Apart from the respective national championships and the continent-wide Champions League, teams are constantly plugged into avenues that make organizers a lot of money while offering the clubs rubber cups.
Even to their detriment.
Liverpool are supposed to be resting their legs given the number of domestic fixtures waiting for them yet they are on their way to Doha to face Monterrey FC in a semi-final clash of the Club World Cup.
The tournament which replaced the Intercontinental Cup remains an avenue for FIFA to make money while clubs are bundled together every December to try and play fixtures no one really cares about.
In being plugged directly into the last four, European champions are said to have it easy yet the tournament continues to add to the pile of fixtures that await clubs towards the end of the year.

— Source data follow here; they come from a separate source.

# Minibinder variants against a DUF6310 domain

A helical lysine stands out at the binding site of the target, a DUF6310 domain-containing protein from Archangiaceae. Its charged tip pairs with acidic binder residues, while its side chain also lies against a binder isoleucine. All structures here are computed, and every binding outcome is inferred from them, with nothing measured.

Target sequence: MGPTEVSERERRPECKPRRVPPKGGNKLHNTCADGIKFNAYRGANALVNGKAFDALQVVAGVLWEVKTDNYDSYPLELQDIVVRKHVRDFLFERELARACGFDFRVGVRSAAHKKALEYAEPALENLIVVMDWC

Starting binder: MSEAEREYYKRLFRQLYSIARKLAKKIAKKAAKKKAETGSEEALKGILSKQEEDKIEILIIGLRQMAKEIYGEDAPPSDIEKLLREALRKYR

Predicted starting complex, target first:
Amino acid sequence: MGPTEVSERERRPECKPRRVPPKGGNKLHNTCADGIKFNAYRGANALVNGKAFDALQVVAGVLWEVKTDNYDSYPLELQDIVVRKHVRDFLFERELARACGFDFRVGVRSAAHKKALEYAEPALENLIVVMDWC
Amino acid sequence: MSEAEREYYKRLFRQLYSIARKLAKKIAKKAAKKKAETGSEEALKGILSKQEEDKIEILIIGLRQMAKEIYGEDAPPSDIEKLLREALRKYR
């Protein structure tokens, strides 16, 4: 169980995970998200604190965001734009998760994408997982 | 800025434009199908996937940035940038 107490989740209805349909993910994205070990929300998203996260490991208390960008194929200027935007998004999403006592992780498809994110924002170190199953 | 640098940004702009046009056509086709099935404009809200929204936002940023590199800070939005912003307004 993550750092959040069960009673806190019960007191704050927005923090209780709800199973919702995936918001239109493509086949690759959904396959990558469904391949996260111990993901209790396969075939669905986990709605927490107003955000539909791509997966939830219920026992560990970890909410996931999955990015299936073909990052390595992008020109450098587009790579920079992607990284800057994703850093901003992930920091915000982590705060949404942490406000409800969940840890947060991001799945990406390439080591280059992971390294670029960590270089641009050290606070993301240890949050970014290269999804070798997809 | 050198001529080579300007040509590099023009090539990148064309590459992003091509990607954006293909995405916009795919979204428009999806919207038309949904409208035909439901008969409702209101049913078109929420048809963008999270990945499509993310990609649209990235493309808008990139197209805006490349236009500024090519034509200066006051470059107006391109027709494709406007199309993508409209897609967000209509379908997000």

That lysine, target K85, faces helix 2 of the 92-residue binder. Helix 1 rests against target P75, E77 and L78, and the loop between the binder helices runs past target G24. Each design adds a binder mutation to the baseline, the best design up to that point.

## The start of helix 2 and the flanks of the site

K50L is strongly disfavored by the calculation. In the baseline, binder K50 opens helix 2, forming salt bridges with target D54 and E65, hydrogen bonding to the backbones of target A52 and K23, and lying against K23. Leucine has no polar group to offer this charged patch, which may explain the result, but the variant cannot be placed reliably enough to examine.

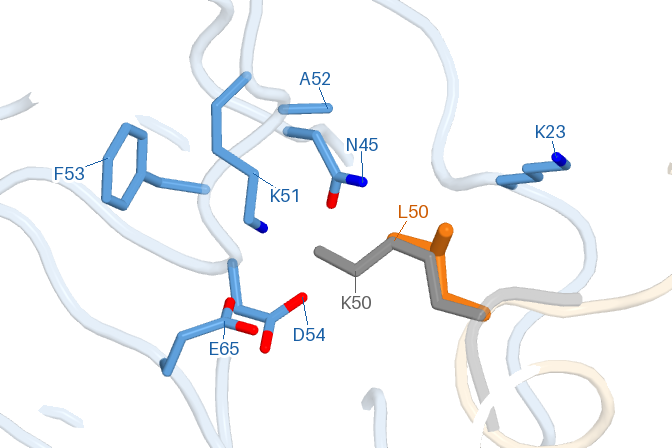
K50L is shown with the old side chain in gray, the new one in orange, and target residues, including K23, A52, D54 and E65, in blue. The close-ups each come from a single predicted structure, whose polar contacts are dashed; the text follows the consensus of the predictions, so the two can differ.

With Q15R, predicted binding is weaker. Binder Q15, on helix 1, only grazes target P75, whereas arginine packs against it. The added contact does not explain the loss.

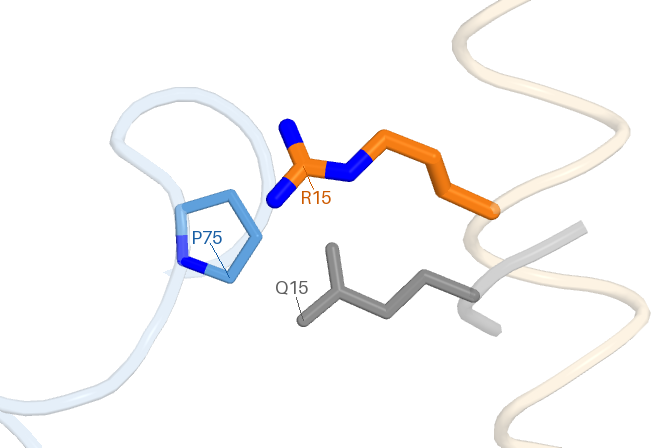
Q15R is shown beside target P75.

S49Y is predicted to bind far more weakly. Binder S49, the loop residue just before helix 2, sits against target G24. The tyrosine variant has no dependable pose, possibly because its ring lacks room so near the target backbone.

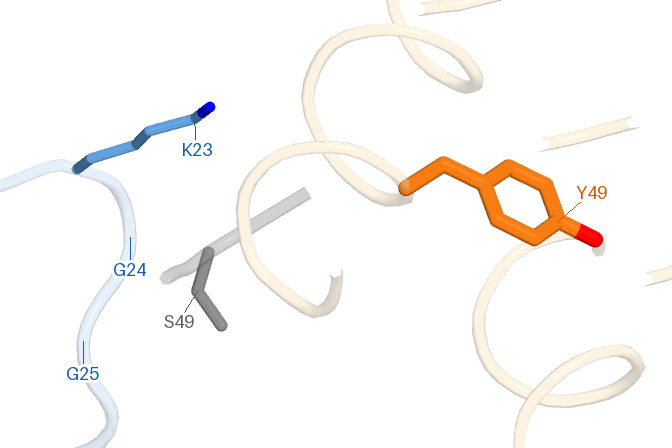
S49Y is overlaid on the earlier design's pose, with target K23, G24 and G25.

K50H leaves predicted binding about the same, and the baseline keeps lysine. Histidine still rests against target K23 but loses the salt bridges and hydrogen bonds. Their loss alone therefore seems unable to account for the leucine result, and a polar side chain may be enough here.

Liverpool, like every other European champion before them are not complaining. For starters winning the Club World Cup means the Merseyside Red get to take home 4 million pounds as prize money, an amount that is just half of what they got in winning the Champions League last season.
Jurgen Klopp’s men scoured through 11 matches in order to get 8 million pounds from UEFA, while just two matches at Qatar will see them take home 4 million pounds.
Their coach is also the one person that is not a bit bothered by the stress the trip to and fro the tiny desert will have on his squad. For starters, he made sure to throw away the EFL Cup fixture against Aston Villa yesterday as not even the Reds’ fans could recognize any of the starting line-up much less the bench.
Klopp still and won’t care.
For a man that was subjected to so much ridicule during his time at Dortmund and his early days at Liverpool, for being a serial loser at every major final he took his team to, any little trophy no matter how phony it might look will mean every bit to him.
Liverpool, itself once had a chance to lay hands on the Club World Cup back in 2005 but the Miracle of Istanbul couldn’t help them overcome Sao Paolo.
The tournament may remain nothing more than a glorified rubber cup event but Liverpool and everyone who works at the club appear to have a reason to want it.